▸ Problem description
Looking at the material below, work out how many of its lines hold the string "SKKYVEEEFKKYGPVLAIKEFEENGVKYYLVVQEEQNKAYLVFENPASILPLEDPEEVLKLIQ". Give that figure alone.

▸ Supplied records
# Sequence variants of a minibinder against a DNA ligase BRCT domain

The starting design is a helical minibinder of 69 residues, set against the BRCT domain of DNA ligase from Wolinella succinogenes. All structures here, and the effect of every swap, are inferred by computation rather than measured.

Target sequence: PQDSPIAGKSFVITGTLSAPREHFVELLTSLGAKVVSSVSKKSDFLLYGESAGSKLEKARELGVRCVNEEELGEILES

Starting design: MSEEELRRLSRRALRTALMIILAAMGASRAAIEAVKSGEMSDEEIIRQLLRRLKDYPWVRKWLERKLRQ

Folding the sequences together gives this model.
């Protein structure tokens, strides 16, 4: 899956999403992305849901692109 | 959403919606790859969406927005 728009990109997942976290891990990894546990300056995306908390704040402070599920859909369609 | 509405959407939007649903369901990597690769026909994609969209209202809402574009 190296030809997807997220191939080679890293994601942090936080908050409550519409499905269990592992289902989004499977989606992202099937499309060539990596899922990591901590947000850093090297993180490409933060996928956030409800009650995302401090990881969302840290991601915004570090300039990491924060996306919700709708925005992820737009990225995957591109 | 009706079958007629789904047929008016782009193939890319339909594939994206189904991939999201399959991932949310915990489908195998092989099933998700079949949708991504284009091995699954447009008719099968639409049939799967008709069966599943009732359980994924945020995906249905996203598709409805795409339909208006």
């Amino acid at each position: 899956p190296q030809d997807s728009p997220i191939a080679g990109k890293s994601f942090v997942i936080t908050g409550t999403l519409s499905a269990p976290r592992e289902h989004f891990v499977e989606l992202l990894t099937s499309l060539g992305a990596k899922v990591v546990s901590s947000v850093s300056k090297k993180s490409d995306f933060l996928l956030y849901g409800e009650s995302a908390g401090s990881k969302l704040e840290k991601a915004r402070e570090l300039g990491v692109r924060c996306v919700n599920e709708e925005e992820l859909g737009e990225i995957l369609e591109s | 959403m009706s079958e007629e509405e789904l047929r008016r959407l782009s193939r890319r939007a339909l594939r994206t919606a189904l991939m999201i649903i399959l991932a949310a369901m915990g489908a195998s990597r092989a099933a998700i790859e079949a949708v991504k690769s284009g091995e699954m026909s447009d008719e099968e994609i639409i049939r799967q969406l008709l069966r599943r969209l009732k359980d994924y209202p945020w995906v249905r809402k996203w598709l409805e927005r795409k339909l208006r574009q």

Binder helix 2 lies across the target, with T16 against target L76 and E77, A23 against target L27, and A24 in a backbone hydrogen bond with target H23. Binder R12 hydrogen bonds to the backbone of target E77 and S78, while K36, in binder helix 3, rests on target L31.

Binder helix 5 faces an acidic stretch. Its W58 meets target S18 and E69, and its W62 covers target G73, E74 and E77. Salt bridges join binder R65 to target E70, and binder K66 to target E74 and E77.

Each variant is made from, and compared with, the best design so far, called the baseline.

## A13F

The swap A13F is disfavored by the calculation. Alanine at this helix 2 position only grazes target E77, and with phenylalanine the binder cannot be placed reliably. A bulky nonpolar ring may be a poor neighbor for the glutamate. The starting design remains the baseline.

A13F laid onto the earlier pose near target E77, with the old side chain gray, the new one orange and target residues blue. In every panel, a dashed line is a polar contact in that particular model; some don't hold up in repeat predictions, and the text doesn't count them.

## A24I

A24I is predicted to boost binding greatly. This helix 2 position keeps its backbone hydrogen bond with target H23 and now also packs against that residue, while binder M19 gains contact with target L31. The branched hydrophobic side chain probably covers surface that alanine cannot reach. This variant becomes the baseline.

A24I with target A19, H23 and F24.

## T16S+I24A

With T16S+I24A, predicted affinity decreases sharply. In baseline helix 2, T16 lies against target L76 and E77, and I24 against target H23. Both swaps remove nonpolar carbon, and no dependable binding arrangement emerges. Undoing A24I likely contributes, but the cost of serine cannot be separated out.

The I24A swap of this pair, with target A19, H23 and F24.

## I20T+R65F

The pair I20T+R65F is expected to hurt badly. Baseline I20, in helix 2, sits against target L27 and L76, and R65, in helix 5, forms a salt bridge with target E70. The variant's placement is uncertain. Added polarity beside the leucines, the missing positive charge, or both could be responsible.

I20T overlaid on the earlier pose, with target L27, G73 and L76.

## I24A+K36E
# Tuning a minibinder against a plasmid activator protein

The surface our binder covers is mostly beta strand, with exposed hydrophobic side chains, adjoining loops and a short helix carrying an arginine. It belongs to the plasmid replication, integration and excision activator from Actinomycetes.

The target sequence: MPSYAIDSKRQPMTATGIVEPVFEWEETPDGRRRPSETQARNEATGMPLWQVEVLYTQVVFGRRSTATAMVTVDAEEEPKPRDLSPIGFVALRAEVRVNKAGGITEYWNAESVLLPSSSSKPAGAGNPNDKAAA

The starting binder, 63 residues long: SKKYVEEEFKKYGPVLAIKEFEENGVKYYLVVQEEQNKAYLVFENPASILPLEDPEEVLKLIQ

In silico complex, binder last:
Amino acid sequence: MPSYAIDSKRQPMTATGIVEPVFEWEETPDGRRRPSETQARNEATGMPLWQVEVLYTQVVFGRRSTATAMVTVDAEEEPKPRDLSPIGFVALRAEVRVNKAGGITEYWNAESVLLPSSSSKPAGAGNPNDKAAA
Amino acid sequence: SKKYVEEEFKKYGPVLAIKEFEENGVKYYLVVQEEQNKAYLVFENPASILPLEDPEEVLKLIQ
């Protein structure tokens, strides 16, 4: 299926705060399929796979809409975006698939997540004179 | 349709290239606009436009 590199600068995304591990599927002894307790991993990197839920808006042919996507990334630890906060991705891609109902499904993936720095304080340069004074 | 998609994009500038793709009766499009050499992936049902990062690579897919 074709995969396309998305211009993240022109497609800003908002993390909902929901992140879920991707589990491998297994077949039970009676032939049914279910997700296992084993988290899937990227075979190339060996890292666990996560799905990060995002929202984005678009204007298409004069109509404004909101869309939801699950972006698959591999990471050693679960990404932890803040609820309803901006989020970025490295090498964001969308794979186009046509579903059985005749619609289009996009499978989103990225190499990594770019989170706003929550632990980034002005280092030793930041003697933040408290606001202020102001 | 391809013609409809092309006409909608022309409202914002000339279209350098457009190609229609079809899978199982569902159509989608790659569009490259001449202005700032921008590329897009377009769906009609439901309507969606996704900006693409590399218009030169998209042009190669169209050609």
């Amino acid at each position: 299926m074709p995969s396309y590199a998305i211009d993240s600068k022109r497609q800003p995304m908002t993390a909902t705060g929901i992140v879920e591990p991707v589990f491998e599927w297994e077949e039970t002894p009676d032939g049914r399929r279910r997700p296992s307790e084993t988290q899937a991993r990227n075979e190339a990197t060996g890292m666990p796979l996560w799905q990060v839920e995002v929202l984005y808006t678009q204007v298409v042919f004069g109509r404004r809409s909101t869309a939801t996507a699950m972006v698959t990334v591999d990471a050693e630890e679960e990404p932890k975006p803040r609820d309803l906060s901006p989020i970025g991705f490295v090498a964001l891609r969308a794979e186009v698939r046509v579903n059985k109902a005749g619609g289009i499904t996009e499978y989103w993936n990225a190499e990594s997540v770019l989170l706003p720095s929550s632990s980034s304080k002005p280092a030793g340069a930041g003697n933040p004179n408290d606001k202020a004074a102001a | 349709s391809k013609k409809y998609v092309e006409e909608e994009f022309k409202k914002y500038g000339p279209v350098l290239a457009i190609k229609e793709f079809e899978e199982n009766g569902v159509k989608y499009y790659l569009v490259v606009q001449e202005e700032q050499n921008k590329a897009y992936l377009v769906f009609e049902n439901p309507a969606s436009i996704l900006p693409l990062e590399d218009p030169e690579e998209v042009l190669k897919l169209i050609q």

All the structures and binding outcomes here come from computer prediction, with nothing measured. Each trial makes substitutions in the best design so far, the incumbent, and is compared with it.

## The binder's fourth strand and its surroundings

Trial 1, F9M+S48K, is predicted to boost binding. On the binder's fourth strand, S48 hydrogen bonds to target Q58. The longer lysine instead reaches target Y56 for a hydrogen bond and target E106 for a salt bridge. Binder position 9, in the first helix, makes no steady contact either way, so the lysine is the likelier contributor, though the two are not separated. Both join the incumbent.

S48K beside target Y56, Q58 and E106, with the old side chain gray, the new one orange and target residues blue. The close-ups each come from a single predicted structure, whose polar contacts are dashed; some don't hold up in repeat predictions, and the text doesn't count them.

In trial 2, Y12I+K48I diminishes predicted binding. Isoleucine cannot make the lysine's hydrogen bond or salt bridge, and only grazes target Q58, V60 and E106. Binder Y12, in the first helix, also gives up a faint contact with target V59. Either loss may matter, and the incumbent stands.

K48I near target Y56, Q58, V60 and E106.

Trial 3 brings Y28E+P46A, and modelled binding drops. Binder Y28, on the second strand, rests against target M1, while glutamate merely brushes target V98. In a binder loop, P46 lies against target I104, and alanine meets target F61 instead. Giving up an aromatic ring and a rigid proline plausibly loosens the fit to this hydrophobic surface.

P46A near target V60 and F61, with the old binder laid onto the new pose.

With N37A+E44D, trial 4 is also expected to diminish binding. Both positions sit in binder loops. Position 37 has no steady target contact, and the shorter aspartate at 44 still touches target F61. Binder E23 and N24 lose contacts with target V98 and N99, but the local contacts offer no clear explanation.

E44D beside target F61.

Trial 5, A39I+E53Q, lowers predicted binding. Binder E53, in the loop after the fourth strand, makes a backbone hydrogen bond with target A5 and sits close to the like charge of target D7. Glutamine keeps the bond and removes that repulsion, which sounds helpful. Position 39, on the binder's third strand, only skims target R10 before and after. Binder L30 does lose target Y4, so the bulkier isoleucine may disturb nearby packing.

▸ Solution
2